Revenue isn’t keeping pace with spending — the predictable results: big deficits

Bringing a generational fairness lens to analyze new spending is just one half of the equation. We also need to apply this lens to decisions about how we generate funds to pay for the things we want and expect. The fact that Budget 2024 doesn’t do this is its biggest weakness.

Premier Eby proposes an $8 billion deficit this year, which is only forecasted to fall to $6 billion by 2026. That’s larger than deficits run during the pandemic, when the economy was shut down.

There’s a big cost to this debt. Debt servicing charges were $3.3 billion last year, and will grow to $5.7 billion by 2026. That’s more than the BC will spend on child care and housing combined in 2026.

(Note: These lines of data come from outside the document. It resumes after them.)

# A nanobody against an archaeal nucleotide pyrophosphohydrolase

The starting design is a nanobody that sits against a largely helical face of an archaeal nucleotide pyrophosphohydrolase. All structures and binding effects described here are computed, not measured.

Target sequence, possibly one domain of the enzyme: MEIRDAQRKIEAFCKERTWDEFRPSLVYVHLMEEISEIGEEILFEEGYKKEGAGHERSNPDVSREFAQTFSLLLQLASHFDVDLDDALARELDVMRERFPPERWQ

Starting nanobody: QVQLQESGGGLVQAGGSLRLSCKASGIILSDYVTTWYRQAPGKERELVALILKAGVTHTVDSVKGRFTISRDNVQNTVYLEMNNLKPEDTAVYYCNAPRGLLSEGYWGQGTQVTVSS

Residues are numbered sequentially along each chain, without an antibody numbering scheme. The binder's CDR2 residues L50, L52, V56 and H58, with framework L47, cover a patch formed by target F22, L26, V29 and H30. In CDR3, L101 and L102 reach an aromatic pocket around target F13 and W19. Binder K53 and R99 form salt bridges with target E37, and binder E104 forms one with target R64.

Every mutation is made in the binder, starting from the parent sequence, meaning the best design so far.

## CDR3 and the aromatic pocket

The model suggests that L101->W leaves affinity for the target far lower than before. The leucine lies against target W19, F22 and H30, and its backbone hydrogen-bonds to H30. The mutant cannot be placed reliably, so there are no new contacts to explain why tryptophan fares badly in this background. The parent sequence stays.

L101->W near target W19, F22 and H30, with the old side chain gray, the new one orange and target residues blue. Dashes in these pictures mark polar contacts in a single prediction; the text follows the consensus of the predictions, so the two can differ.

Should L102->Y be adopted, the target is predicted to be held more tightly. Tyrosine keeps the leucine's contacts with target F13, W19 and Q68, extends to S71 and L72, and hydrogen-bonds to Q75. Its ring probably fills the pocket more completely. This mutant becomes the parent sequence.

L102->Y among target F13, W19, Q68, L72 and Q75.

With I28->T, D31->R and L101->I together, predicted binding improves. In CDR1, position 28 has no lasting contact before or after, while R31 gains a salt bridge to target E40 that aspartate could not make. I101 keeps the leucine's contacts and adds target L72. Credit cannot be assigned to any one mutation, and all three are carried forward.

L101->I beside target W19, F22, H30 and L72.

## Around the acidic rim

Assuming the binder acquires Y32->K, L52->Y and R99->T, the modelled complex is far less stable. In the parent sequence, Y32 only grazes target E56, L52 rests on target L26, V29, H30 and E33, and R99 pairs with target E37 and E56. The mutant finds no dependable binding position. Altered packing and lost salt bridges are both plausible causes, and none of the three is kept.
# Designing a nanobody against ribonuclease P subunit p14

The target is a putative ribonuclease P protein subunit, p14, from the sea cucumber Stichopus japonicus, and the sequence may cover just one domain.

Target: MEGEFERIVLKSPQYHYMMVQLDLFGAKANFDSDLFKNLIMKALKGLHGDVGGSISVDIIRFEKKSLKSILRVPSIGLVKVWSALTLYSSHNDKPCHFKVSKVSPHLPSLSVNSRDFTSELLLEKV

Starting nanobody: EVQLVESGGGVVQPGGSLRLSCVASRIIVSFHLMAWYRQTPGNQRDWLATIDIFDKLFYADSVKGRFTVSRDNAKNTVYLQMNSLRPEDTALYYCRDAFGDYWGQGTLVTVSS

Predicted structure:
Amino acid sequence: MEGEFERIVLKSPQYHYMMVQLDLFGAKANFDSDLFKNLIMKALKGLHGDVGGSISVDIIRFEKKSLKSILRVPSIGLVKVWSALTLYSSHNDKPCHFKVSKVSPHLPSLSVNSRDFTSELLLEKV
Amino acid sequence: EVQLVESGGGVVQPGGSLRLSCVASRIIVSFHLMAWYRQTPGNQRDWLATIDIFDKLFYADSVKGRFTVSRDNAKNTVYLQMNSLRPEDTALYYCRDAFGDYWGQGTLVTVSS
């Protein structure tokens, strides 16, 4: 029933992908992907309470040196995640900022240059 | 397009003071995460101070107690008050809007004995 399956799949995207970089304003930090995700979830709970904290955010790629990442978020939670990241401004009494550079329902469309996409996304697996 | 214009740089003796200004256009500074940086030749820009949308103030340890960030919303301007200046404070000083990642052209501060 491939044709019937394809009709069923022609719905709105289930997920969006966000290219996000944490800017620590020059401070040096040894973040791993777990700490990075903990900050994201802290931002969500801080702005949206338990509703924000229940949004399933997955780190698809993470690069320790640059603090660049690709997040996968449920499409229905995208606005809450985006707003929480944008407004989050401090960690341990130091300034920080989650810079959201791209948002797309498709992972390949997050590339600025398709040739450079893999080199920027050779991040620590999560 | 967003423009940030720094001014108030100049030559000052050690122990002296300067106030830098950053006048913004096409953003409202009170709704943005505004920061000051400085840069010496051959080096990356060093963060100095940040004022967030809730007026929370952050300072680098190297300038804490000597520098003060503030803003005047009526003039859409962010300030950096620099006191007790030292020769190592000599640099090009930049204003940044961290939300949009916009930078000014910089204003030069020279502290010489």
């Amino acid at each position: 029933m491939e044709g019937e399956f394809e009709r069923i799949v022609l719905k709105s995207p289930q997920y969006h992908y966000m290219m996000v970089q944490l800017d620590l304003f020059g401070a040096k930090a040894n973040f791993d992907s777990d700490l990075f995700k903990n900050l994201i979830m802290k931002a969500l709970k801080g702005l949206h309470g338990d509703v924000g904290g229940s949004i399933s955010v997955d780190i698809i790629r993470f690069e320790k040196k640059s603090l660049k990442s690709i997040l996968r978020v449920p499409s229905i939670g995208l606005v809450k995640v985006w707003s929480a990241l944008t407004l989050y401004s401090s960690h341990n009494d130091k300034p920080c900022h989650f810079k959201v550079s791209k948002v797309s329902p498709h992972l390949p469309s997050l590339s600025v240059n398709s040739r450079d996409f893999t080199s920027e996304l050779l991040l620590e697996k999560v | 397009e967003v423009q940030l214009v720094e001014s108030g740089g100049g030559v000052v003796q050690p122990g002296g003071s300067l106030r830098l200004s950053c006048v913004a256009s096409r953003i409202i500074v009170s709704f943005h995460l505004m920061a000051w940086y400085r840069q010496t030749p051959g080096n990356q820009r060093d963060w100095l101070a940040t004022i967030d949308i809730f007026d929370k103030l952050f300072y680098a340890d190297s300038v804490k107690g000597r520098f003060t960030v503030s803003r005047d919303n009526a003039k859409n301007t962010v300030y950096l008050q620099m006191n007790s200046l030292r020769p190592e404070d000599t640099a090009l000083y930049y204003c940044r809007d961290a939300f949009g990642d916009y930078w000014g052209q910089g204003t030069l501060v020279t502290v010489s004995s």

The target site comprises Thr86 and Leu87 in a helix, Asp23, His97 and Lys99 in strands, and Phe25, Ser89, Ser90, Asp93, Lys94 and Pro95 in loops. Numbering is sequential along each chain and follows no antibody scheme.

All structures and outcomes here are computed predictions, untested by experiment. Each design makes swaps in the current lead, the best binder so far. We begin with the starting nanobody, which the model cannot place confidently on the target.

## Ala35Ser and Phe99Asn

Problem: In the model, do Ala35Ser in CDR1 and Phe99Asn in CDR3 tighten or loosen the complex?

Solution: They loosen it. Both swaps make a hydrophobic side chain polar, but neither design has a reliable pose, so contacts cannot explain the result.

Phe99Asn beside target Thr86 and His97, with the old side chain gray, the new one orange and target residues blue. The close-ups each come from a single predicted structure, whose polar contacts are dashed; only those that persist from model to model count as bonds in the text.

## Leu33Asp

By recognizing the decades-long failure of previous governments to raise enough revenue to protect healthy retirements for aging boomers, the current government correctly acknowledges that it has inherited a structural deficit. Now we need the Premier to be brave enough to engage British Columbians (including affluent boomers) in a hard truth conversation about fixing these past failures and restoring a healthy balance of spending and revenue.

Without this hard conversation, the deficits we choose to tolerate become unpaid bills left for younger and future generations to pay.

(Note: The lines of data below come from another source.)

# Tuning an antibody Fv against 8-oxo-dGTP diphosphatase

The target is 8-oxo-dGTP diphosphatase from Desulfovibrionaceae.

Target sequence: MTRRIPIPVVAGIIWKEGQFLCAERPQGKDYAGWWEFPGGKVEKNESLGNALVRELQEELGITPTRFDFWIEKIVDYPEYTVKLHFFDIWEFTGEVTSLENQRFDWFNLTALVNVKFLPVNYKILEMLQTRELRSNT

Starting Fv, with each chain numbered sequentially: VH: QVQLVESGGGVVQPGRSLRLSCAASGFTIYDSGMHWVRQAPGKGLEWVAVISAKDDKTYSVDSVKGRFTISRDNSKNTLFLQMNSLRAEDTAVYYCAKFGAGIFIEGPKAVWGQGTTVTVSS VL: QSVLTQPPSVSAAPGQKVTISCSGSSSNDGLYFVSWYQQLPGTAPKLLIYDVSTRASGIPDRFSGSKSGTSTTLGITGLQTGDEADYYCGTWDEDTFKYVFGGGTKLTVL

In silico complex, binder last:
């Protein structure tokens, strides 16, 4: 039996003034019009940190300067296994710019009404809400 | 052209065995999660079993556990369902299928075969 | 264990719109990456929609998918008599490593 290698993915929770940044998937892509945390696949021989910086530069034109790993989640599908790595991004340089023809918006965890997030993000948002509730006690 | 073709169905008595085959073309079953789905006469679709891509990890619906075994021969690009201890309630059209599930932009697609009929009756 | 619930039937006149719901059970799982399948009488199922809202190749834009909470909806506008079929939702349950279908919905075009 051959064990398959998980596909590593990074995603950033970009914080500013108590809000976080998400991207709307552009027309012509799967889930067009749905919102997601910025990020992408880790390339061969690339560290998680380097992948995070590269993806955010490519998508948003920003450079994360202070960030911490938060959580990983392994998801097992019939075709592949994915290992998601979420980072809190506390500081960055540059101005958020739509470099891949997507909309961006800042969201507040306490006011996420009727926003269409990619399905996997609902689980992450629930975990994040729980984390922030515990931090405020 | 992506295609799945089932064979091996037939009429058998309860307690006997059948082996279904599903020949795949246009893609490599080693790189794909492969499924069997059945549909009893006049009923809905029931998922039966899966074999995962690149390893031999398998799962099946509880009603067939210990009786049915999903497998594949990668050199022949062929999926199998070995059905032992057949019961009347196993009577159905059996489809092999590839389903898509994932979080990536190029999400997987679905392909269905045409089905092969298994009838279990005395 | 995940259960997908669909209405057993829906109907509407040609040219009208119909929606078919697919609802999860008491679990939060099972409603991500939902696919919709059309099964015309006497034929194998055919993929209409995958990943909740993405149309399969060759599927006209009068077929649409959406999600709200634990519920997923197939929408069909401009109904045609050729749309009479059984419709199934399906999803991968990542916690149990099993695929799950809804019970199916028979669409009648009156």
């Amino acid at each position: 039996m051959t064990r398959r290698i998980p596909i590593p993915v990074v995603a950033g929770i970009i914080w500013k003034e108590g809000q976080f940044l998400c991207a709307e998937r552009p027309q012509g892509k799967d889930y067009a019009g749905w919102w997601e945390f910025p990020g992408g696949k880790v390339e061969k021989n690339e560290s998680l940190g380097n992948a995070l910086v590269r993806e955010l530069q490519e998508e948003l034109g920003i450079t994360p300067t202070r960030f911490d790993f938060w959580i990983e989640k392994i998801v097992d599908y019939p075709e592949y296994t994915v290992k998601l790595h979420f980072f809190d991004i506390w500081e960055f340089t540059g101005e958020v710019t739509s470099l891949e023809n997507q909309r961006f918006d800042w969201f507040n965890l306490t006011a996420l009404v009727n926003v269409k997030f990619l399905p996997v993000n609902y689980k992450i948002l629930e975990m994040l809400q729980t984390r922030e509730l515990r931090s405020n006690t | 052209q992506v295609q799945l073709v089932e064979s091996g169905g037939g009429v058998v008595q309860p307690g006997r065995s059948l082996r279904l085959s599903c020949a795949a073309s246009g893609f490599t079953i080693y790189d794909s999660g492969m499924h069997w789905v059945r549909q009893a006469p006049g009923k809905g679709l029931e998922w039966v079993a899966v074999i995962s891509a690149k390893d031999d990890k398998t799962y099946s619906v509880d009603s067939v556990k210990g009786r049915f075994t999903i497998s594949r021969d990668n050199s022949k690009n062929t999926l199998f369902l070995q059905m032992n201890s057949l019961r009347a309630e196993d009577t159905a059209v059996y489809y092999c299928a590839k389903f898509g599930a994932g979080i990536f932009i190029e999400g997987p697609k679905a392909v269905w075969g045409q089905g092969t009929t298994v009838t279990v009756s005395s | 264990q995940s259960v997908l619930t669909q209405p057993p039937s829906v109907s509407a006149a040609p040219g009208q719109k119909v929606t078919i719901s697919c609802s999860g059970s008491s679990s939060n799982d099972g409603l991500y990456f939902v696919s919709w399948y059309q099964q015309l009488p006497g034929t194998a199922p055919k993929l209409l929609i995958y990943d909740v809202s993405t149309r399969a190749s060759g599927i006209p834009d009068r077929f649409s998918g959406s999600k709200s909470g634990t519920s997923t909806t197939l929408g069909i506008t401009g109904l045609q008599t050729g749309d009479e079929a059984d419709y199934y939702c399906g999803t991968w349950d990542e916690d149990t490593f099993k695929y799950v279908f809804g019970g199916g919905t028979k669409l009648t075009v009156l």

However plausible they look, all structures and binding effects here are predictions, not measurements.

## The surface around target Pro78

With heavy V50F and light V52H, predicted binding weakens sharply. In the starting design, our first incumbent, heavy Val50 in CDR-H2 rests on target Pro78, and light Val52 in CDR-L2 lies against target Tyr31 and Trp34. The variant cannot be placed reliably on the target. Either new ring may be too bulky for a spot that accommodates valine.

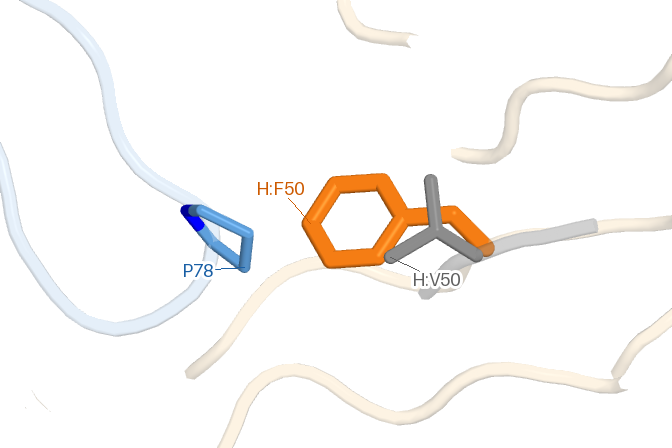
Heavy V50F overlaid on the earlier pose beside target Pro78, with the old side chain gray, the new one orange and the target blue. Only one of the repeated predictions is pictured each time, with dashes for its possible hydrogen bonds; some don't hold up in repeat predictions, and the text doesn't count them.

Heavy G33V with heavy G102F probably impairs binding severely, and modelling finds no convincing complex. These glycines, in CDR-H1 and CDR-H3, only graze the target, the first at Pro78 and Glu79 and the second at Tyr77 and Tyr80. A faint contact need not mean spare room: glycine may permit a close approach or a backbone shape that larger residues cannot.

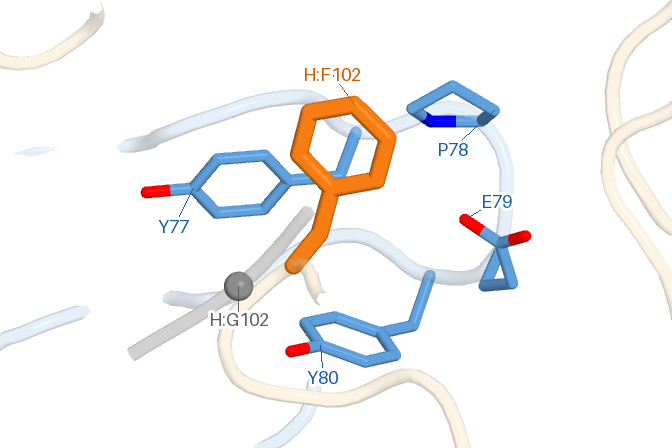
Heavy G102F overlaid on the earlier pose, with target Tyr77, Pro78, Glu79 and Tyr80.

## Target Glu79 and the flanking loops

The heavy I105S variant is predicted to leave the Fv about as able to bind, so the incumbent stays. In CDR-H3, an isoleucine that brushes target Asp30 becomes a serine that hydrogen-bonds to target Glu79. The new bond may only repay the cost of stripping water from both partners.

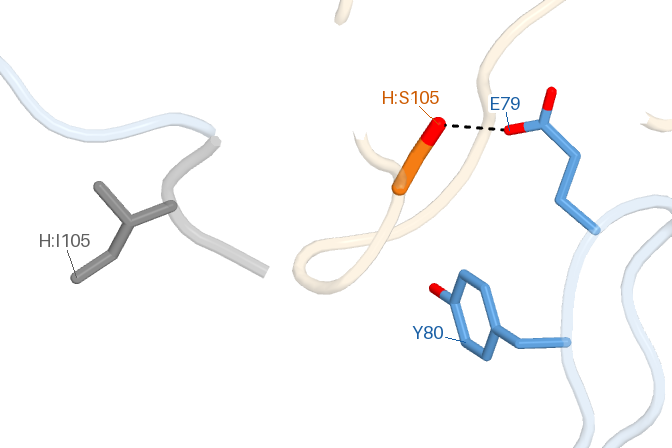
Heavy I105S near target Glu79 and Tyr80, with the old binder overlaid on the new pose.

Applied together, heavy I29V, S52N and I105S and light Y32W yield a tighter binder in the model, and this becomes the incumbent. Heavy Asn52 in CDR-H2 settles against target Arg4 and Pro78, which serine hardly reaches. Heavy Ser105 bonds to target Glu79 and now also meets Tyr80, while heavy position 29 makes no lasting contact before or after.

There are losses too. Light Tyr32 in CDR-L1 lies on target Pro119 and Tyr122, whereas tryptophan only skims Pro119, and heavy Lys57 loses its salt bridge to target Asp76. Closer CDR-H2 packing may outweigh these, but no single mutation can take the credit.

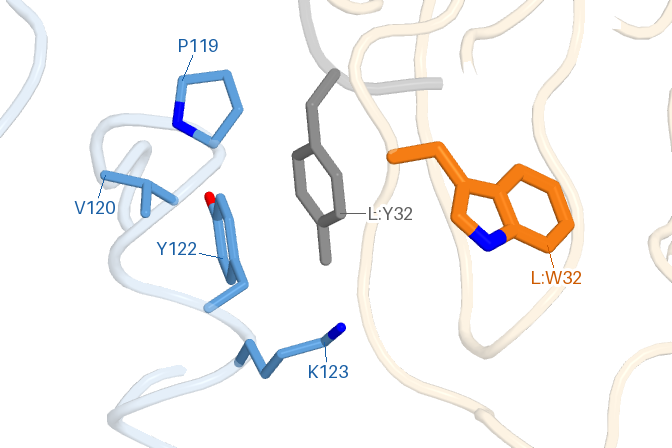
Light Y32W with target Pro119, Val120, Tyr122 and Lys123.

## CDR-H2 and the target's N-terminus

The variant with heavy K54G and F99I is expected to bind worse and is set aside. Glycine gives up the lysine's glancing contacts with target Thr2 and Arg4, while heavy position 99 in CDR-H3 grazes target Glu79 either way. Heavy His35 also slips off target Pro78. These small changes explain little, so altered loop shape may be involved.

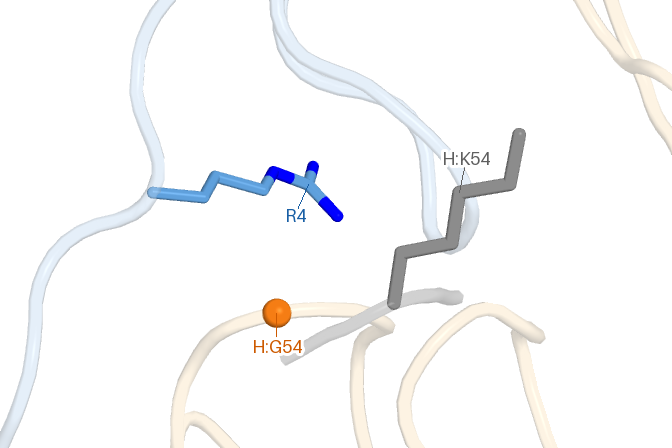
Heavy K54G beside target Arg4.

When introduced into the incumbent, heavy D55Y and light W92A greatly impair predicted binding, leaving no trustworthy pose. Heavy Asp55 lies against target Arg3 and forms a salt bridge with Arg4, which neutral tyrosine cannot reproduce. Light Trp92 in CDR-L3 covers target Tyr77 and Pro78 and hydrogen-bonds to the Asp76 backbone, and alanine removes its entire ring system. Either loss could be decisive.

BC can take steps to get deficits under control

Budget 2024 acknowledges that housing has been a major source of wealth for many home owners. That’s why it proposes a home flipping tax, to discourage investors and speculators from extracting even more wealth from our housing system in future years.

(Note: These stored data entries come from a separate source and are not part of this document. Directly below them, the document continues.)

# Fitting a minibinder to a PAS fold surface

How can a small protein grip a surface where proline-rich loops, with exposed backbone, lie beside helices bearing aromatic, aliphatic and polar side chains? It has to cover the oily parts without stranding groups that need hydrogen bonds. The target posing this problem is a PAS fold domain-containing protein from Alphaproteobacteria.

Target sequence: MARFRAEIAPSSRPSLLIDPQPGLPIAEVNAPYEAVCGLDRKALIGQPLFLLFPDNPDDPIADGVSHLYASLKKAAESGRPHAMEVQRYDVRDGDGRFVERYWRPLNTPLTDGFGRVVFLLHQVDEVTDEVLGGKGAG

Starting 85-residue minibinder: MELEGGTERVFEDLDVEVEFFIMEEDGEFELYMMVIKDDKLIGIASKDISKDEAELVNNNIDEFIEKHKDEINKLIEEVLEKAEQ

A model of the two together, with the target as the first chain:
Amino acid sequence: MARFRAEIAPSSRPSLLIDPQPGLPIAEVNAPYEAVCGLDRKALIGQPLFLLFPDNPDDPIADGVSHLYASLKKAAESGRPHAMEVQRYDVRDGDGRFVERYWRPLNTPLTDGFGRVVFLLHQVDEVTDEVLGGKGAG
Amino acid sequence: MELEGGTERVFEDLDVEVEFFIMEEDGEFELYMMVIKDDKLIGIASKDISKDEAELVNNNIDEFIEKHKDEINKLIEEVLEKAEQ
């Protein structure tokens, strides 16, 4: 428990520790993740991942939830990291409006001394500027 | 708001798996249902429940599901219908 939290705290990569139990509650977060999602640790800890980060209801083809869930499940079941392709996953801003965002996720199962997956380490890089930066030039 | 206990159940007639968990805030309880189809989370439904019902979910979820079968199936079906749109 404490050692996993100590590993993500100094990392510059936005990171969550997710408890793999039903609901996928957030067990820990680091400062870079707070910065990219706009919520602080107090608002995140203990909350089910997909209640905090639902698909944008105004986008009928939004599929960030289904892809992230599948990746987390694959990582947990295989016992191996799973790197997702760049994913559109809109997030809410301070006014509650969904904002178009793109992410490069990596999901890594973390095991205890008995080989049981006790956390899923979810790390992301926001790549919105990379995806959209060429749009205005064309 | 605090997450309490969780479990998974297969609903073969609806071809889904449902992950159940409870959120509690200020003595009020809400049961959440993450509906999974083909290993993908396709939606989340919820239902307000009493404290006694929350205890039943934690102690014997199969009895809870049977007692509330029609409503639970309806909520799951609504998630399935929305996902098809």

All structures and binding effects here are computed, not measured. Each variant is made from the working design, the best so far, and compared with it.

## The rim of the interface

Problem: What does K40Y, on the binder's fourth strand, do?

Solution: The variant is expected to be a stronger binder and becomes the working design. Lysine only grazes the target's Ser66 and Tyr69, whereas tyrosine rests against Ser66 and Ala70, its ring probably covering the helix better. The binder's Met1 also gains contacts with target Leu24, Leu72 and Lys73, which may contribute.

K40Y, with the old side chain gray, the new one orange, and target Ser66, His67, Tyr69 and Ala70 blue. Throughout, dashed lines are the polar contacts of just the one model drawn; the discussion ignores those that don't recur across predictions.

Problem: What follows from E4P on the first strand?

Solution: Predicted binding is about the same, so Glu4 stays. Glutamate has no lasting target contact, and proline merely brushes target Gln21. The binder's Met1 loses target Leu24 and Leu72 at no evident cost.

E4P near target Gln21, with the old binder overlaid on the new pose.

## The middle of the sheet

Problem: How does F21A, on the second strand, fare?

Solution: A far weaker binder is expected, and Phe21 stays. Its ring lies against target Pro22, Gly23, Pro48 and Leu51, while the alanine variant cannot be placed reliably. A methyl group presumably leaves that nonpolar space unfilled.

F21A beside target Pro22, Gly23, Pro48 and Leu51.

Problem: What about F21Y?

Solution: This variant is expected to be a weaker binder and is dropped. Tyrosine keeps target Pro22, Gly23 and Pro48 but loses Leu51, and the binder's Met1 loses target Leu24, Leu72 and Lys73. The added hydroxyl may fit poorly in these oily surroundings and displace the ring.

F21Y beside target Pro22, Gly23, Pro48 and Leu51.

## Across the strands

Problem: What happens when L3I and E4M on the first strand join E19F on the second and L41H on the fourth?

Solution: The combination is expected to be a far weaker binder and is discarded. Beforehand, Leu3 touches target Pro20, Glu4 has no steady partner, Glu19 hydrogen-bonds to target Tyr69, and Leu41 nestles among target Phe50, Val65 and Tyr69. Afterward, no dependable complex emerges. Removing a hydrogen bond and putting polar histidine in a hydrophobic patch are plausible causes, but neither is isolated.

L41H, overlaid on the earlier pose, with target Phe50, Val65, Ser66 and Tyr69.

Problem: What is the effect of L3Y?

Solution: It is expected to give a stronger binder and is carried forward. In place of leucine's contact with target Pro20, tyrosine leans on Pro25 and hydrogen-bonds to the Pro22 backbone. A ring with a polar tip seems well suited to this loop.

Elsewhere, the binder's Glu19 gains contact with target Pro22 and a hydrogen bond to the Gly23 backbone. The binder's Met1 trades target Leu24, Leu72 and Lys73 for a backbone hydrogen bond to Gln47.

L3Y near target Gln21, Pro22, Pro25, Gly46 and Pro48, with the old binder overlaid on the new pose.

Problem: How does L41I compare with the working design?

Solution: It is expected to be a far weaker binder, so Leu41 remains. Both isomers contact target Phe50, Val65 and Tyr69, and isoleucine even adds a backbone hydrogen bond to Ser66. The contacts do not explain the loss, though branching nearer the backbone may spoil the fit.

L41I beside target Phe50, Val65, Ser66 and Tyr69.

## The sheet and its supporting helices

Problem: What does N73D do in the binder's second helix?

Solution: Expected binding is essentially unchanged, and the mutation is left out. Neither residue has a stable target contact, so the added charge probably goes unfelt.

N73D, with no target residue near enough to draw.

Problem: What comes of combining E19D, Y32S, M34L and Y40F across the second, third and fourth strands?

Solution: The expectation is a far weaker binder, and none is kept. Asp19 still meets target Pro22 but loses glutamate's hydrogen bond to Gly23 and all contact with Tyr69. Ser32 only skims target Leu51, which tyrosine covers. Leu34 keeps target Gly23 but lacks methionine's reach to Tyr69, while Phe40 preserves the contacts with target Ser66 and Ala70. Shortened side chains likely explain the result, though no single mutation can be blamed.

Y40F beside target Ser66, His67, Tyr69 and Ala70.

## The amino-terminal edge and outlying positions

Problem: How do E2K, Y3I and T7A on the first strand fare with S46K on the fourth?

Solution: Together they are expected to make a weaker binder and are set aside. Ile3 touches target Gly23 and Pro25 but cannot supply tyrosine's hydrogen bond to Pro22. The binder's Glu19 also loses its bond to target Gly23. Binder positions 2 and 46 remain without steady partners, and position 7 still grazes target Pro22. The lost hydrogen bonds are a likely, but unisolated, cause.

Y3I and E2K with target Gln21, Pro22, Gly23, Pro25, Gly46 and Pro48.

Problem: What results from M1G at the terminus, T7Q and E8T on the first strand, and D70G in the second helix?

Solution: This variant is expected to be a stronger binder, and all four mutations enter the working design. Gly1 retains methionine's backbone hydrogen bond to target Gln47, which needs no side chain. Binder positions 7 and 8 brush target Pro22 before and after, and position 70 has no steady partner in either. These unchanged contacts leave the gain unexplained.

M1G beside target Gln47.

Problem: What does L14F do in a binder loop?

Discouraging flipping is good policy — but such measures don’t address the wealth already accumulated by many regular homeowners, especially those who are older and have been in the housing market for decades. This potential source of revenue should receive more attention if we want to restore revenue resiliency without cutting the medical care that our aging family members deserve, or squeezing the investments in child care, housing, poverty reduction and a stable climate that our kids and grandchildren need.